[Stored items]

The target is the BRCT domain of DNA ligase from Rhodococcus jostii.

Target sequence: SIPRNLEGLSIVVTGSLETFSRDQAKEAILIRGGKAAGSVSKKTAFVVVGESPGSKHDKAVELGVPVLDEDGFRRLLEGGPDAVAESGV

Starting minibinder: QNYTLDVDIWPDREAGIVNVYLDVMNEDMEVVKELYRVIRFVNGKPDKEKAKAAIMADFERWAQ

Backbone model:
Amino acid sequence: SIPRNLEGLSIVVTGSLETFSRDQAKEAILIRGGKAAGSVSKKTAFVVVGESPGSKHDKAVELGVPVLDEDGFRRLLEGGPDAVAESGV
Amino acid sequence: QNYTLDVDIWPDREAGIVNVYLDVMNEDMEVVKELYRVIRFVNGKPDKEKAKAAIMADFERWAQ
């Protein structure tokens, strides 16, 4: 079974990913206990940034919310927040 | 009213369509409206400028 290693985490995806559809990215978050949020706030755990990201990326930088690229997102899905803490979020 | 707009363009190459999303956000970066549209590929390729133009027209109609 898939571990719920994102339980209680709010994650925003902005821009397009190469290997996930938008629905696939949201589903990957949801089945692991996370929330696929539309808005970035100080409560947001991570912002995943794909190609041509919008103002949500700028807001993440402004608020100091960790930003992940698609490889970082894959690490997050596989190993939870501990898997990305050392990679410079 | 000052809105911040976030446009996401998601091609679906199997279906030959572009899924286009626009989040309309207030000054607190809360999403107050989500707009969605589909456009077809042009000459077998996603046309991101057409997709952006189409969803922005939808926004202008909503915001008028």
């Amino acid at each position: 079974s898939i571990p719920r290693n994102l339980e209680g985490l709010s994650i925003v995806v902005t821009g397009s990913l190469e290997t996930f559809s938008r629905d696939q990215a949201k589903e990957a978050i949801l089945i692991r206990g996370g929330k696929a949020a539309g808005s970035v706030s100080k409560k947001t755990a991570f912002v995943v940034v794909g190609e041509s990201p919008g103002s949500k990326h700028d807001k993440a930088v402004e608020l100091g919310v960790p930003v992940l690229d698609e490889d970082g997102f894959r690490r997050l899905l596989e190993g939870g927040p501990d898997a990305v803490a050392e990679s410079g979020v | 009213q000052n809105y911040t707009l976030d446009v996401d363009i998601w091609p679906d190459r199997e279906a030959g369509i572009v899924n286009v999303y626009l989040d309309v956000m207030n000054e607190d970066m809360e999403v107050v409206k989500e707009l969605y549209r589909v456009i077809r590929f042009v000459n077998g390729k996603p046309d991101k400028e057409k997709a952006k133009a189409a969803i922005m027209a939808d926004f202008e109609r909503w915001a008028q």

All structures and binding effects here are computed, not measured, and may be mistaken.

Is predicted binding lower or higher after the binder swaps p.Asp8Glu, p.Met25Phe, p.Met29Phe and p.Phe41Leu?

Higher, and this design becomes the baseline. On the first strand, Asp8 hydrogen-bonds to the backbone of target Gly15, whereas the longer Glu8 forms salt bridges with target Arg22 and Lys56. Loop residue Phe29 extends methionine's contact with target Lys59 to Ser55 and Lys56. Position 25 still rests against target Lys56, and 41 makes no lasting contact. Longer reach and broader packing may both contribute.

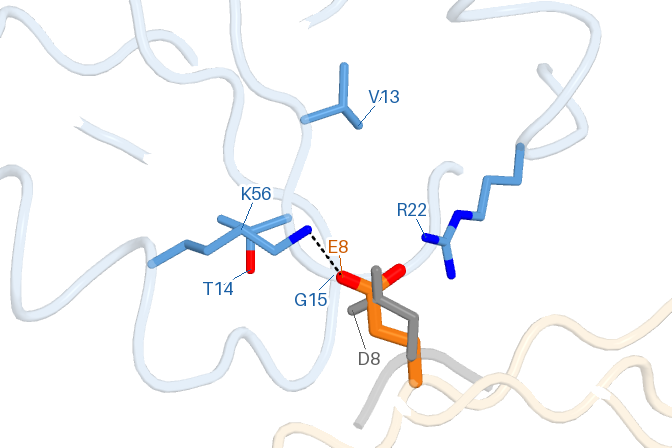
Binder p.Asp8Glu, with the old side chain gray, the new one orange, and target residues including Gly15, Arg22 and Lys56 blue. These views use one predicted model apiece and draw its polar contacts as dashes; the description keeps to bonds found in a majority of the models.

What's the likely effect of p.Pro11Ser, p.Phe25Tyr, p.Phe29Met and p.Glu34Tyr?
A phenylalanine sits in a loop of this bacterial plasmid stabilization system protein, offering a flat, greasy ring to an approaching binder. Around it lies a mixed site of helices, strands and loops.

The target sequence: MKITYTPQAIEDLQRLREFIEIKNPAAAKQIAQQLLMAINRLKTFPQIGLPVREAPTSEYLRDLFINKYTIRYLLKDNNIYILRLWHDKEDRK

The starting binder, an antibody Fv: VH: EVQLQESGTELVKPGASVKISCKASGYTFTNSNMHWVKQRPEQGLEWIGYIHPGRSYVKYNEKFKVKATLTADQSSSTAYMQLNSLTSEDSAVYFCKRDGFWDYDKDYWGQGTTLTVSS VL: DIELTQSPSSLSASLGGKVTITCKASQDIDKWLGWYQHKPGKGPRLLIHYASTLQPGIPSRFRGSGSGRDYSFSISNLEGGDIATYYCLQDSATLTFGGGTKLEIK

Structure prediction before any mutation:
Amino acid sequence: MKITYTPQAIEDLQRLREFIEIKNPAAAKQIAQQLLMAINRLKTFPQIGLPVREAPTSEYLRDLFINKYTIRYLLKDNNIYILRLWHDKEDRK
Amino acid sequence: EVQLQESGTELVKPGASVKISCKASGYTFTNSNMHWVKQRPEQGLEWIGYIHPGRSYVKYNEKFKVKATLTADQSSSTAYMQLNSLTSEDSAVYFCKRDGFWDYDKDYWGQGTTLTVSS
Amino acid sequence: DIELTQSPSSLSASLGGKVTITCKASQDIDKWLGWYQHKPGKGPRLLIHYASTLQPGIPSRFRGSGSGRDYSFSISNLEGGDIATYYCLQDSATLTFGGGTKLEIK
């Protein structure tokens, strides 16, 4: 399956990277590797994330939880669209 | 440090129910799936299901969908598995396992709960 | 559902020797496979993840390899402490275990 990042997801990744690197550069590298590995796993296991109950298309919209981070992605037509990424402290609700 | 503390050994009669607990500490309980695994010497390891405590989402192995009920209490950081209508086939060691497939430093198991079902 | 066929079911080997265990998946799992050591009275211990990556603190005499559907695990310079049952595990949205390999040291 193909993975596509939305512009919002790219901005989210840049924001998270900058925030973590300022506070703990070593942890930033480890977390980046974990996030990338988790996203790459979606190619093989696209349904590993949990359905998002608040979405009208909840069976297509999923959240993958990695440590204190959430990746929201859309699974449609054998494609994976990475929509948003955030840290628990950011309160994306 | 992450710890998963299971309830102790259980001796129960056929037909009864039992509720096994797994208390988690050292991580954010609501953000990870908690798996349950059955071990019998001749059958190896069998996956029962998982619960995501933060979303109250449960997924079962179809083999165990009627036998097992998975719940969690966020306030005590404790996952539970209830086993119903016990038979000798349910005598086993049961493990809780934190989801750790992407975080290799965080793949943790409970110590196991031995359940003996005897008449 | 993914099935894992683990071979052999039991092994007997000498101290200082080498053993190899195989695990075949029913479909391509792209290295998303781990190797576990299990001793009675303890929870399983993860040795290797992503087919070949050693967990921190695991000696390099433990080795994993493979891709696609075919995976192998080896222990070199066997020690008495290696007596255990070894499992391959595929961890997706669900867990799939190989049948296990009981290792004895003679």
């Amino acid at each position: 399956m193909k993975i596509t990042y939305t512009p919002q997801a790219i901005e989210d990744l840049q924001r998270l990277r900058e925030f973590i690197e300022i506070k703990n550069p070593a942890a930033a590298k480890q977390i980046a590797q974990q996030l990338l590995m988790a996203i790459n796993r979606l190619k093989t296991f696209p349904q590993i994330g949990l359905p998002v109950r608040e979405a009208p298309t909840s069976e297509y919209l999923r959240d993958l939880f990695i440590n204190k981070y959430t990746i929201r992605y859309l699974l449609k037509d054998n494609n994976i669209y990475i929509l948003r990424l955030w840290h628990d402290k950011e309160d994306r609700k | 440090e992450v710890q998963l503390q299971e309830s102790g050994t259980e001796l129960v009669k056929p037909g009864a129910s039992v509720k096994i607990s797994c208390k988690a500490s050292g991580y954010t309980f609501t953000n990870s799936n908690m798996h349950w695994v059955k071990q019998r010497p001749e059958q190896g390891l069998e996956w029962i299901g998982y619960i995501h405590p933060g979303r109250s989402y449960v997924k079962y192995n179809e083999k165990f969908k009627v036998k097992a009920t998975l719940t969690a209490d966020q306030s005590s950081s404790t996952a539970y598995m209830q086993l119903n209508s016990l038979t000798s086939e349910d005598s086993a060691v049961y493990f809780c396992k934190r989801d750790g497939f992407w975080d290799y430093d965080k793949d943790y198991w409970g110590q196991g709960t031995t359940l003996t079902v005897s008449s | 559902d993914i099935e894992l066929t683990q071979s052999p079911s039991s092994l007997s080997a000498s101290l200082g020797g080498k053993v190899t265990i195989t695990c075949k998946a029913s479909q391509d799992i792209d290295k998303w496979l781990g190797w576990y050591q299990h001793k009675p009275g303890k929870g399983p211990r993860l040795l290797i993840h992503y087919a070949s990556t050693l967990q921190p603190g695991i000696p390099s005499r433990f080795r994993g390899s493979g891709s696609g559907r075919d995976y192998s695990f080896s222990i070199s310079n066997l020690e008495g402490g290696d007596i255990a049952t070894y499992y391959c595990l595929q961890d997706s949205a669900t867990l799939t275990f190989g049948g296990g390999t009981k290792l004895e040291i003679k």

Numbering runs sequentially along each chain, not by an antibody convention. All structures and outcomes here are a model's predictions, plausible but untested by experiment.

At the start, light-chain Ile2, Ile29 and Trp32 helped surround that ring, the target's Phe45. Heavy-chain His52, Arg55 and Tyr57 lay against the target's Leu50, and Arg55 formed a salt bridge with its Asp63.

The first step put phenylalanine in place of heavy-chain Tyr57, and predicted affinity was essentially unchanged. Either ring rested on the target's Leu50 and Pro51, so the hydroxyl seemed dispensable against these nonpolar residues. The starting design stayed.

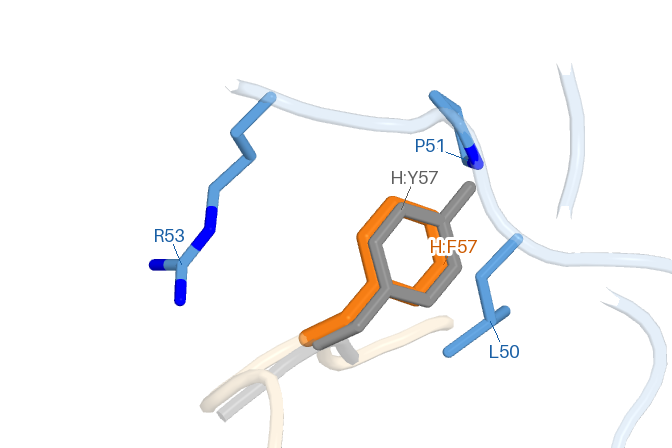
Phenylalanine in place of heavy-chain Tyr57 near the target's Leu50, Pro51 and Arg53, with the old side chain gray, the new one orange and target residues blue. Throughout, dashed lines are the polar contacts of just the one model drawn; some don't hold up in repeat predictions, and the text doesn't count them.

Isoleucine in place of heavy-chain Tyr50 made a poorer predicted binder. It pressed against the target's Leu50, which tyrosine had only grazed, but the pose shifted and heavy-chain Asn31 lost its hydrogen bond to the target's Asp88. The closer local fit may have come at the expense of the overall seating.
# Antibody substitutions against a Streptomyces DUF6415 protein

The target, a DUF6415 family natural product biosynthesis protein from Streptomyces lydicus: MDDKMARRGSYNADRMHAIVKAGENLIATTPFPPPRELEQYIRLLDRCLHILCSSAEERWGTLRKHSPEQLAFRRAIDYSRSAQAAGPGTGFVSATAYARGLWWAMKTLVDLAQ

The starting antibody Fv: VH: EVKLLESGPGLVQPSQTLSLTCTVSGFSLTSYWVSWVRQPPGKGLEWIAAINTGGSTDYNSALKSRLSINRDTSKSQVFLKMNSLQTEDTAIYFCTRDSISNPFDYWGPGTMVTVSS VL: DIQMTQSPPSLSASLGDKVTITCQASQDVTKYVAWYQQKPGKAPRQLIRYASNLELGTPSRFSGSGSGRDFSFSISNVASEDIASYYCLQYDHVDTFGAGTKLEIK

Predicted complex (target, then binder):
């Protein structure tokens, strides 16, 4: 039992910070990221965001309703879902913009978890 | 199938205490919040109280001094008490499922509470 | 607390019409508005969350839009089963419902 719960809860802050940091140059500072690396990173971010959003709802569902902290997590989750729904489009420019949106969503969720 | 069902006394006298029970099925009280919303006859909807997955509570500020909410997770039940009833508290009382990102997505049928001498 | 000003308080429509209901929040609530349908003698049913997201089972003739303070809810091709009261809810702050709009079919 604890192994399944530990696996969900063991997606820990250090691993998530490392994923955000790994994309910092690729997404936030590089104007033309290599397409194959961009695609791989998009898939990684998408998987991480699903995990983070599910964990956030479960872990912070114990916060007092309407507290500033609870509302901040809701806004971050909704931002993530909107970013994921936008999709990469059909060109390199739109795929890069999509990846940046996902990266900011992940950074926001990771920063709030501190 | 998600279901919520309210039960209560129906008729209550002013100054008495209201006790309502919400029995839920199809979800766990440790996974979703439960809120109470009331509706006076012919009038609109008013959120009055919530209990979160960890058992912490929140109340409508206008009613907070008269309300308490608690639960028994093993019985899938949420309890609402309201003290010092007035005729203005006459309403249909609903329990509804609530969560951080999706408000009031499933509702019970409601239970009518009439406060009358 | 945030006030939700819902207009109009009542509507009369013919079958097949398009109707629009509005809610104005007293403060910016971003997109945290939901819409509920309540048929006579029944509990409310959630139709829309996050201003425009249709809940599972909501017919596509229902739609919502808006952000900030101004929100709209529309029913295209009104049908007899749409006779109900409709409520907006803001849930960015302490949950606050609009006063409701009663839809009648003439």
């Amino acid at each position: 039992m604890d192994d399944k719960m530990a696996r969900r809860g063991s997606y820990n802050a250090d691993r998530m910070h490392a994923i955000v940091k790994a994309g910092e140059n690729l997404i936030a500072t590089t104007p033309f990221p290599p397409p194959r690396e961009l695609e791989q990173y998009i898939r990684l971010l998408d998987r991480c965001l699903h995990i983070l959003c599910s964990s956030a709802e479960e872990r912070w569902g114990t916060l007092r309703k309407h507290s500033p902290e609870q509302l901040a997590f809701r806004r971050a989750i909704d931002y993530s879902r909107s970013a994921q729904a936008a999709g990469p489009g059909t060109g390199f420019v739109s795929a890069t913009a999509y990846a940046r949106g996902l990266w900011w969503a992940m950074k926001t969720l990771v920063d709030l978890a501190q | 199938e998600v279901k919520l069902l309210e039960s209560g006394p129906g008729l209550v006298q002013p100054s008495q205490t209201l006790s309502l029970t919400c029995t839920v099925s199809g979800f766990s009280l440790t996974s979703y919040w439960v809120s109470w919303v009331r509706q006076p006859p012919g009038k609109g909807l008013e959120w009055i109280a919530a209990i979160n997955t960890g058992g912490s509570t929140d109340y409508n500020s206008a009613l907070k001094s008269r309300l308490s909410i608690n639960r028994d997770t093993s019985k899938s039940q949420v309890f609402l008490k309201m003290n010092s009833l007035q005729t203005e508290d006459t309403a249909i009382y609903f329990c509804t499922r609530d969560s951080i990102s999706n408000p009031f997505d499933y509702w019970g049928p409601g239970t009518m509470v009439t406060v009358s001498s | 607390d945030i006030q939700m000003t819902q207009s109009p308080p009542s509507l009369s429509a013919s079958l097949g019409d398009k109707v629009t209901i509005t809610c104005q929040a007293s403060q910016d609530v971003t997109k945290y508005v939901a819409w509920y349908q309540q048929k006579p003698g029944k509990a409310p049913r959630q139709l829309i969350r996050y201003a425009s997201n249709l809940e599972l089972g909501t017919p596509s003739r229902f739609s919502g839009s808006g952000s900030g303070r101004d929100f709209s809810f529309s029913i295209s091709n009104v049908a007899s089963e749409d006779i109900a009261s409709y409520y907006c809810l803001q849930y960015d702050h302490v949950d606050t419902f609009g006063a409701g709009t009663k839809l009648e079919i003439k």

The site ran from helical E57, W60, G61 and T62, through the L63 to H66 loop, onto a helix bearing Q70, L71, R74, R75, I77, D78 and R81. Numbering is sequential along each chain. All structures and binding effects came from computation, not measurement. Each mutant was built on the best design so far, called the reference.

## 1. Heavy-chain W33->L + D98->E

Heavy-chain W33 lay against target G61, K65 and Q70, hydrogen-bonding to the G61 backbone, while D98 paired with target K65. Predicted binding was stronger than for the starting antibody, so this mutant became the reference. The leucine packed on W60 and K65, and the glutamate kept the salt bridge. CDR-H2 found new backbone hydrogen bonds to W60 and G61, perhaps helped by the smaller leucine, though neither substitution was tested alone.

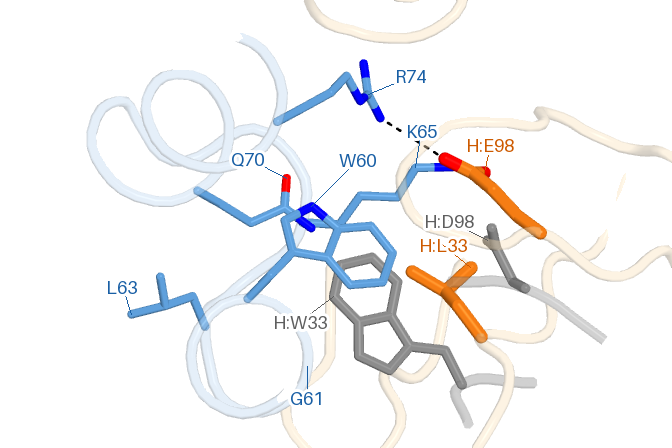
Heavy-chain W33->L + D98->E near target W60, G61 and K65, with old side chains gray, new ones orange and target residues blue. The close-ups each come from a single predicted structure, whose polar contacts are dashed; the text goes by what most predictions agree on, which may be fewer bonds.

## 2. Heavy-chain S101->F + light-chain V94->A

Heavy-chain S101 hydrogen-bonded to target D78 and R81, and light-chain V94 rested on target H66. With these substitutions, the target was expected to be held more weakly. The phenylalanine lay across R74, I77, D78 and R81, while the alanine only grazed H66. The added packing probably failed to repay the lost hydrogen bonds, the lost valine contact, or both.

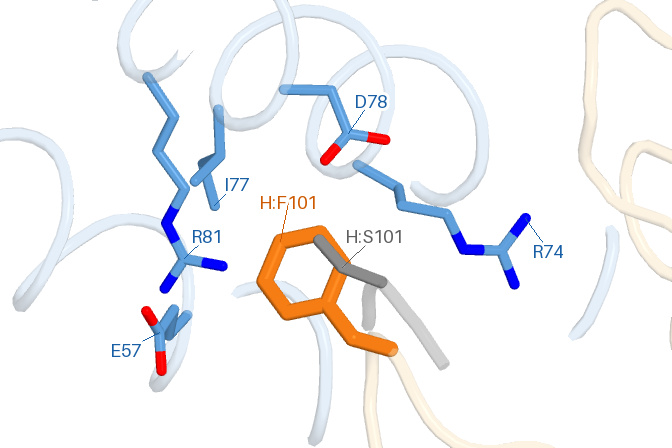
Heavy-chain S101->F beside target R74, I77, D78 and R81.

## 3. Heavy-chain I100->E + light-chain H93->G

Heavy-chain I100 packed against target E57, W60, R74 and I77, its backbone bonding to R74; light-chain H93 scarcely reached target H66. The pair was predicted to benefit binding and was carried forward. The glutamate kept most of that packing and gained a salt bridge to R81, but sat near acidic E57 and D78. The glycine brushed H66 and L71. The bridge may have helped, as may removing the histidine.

## INSTRUCTIONS TO FOLLOW
Above are the entries. Copy exactly the part that opens with the line containing "The target, a" and closes with the line containing "Predicted complex (target, then", and no more.

## SOLUTION TO THIS TASK
The target, a DUF6415 family natural product biosynthesis protein from Streptomyces lydicus: MDDKMARRGSYNADRMHAIVKAGENLIATTPFPPPRELEQYIRLLDRCLHILCSSAEERWGTLRKHSPEQLAFRRAIDYSRSAQAAGPGTGFVSATAYARGLWWAMKTLVDLAQ

The starting antibody Fv: VH: EVKLLESGPGLVQPSQTLSLTCTVSGFSLTSYWVSWVRQPPGKGLEWIAAINTGGSTDYNSALKSRLSINRDTSKSQVFLKMNSLQTEDTAIYFCTRDSISNPFDYWGPGTMVTVSS VL: DIQMTQSPPSLSASLGDKVTITCQASQDVTKYVAWYQQKPGKAPRQLIRYASNLELGTPSRFSGSGSGRDFSFSISNVASEDIASYYCLQYDHVDTFGAGTKLEIK

Predicted complex (target, then binder):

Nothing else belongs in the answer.